Ruth Peel Nicholas, age 93, passed from this life on September 11, 2017, in Spring Texas. Ruth was born in Mt. Pleasant, Utah on July 5, 1924, the 8th of 11 children of Orange Fredrick and Karen Johanna Olsen Peel. Ruth was raised and educated in Mt Pleasant where she graduated as valedictorian of her Sanpete High School class. She attended LDS Hospital School of Nursing, graduating in 1946. Following the end of WW II, she worked in the Panama Canal Zone as a nurse for a year.

Ruth is survived by her 4 children, Karl (Karen), Jolene (Wallace), Lynette (Mark) and Ken (Lisa), 18 grandchildren and 28 great grandchildren. She was preceded in death by her husband Mark A. Nicholas, all 10 of her siblings, and a granddaughter Maci.

A devoted member of the Church of Jesus Christ of Latter-day Saints, she was called to serve a mission to the London England Mission in 1949. While awaiting the date to report to her mission she worked with her sister Glenna Peel Lusk in the Malad, Idaho hospital where she met Mark Nicholas, a local farm boy. They wrote during the following 18 months and upon her return to Utah continued their courtship and they were married on Feb 21, 1951 in Manti, Utah. Together they had 4 children Karl, Jolene, Lynette and Ken.

They lived in Idaho, several towns in Eastern Montana and North Dakota over the next few years. They settled in Minot, North Dakota for the next 40 years of their life where they purchased a home and raised their children. Their life together was full. While the children were in school, Ruth worked at Trinity Medical Center in various positions of increasing responsibility, and Mark worked for Portal Pipeline, eventually becoming the General Manager.

Ruth served in many church callings for the Church of Jesus Christ of Latter-day Saints including Relief Society President, District Relief Society President, teacher in Primary, Sunday School and Relief Society. She served a mission to Manaus, Brazil with Mark in 1993. She especially loved serving as an ordinance worker in the Bismark, North Dakota temple for 3 years.

Ruth was a dedicated homemaker who loved to garden. The garden covered most of the backyard and each year the entire family participated in caring for and preserving the bounty produced. She was a wonderful baker and was always searching for the perfect loaf of whole wheat bread, and taught her sons and daughters equally the skills they would need to carry on that tradition. She was an accomplished seamstress, making clothing including suits for Mark, dresses for her daughters and as the children grew her interests expanded to quilting. She made quilts for each grandchild’s birth and marriage, completing the last quilt just prior to her 90th birthday.

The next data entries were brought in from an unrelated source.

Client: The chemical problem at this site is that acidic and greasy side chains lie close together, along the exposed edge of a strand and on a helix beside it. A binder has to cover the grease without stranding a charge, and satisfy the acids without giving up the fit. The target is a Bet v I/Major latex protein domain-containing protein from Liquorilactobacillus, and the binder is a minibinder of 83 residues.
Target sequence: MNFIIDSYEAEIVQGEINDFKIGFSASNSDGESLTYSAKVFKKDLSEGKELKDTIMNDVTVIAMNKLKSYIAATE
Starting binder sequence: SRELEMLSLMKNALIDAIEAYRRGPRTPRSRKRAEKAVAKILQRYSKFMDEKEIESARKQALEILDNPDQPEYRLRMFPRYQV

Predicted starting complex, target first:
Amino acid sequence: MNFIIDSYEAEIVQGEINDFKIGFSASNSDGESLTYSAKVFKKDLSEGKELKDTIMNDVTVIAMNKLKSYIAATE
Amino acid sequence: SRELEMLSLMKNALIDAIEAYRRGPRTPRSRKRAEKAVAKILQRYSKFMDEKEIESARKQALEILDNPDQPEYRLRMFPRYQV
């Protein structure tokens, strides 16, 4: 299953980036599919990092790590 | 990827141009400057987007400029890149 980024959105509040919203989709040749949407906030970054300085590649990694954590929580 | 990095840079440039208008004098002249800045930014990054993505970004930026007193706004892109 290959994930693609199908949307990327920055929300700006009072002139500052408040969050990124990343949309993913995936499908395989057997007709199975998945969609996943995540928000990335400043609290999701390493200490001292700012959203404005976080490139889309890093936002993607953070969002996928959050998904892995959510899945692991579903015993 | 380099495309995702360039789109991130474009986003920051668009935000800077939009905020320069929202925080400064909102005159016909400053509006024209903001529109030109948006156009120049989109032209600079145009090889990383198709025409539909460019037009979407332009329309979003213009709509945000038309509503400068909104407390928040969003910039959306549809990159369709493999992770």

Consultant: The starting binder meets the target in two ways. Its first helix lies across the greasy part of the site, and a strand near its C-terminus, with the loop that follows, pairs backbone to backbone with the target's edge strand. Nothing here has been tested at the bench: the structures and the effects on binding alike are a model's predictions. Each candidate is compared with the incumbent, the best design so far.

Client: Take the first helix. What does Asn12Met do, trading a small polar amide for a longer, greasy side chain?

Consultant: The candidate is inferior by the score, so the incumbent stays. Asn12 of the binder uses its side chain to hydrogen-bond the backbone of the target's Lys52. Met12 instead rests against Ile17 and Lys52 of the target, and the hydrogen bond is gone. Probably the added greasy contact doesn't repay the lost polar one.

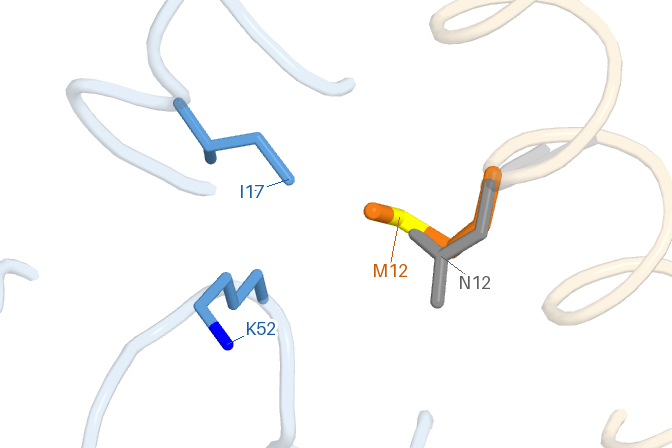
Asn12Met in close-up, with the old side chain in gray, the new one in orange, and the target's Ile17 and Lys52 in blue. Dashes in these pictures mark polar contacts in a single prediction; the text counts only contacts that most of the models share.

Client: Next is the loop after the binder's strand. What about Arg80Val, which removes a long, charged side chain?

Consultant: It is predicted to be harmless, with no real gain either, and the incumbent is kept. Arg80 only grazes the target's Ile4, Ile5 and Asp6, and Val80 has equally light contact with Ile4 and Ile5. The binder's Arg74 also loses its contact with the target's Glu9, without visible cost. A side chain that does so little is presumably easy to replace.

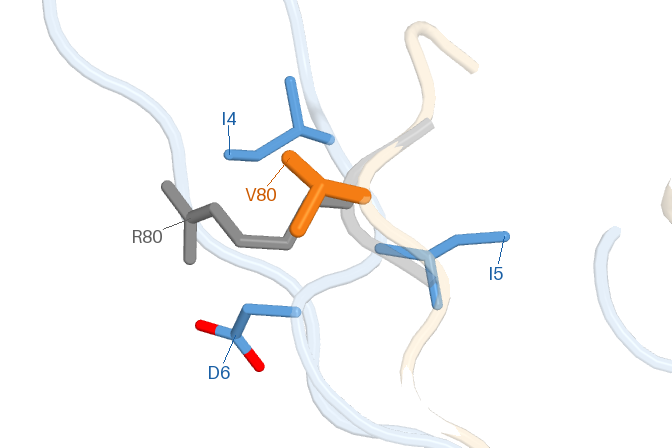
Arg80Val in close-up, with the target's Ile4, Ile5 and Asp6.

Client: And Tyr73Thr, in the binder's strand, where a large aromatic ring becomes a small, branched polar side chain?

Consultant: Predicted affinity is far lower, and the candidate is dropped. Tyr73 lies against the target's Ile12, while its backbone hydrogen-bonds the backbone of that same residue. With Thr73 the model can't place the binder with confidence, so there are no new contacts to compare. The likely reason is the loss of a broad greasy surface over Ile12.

Ruth enjoyed traveling with Mark. After their children had grown they spent 5 years in the Yemen Arab Republic where Mark supervised a project. There they met with Ambassadors, Sheiks and other dignitaries. She traveled with friends she made in Yemen to many locations in Europe and surrounding countries. During a visit from Ken to Yemen they stopped for a visit to Korea where he served his mission and following the completion of their work in Yemen she and Mark traveled to Africa on a safari, New Zealand, and Singapore. She frequently said that a farm girl from Sanpete County has come a long way.

Following Mark’s stroke in 2005 they decided to move closer to family and in 2006 Mark and Ruth moved to Spring, Texas. Ruth devoted many years tenderly caring for Mark in their home in as his health declined. She oversaw all of his care until he could no longer walk, then continued to see him every day in the nursing home, making sure to be there for his meals, and spending most of her time with him.

We, her children, and many others have been blessed by her gentle humor, her kind compassion, and her hard work. Ruth was a woman of diligent faith, expressed in her actions. She loved others, cared sincerely about others, and expressed that love in kind service, and quiet action.

While we watched with sadness the decline in her health the past few years, and would not have wished to have her suffering extended by a single moment, we will all miss her greatly and trust in the sure promise of a great resurrection. We know she was welcomed home by Mark, who was impatiently waiting for her to join him, and reunited with family who greeted her with open arms and joyful hearts .

Funeral services will be held on Saturday, September 23 at 11 a.m. in the Horsley Funeral Home. Friends may visit with the family for one hour prior to the service. Burial will follow in the Malad City Cemetery.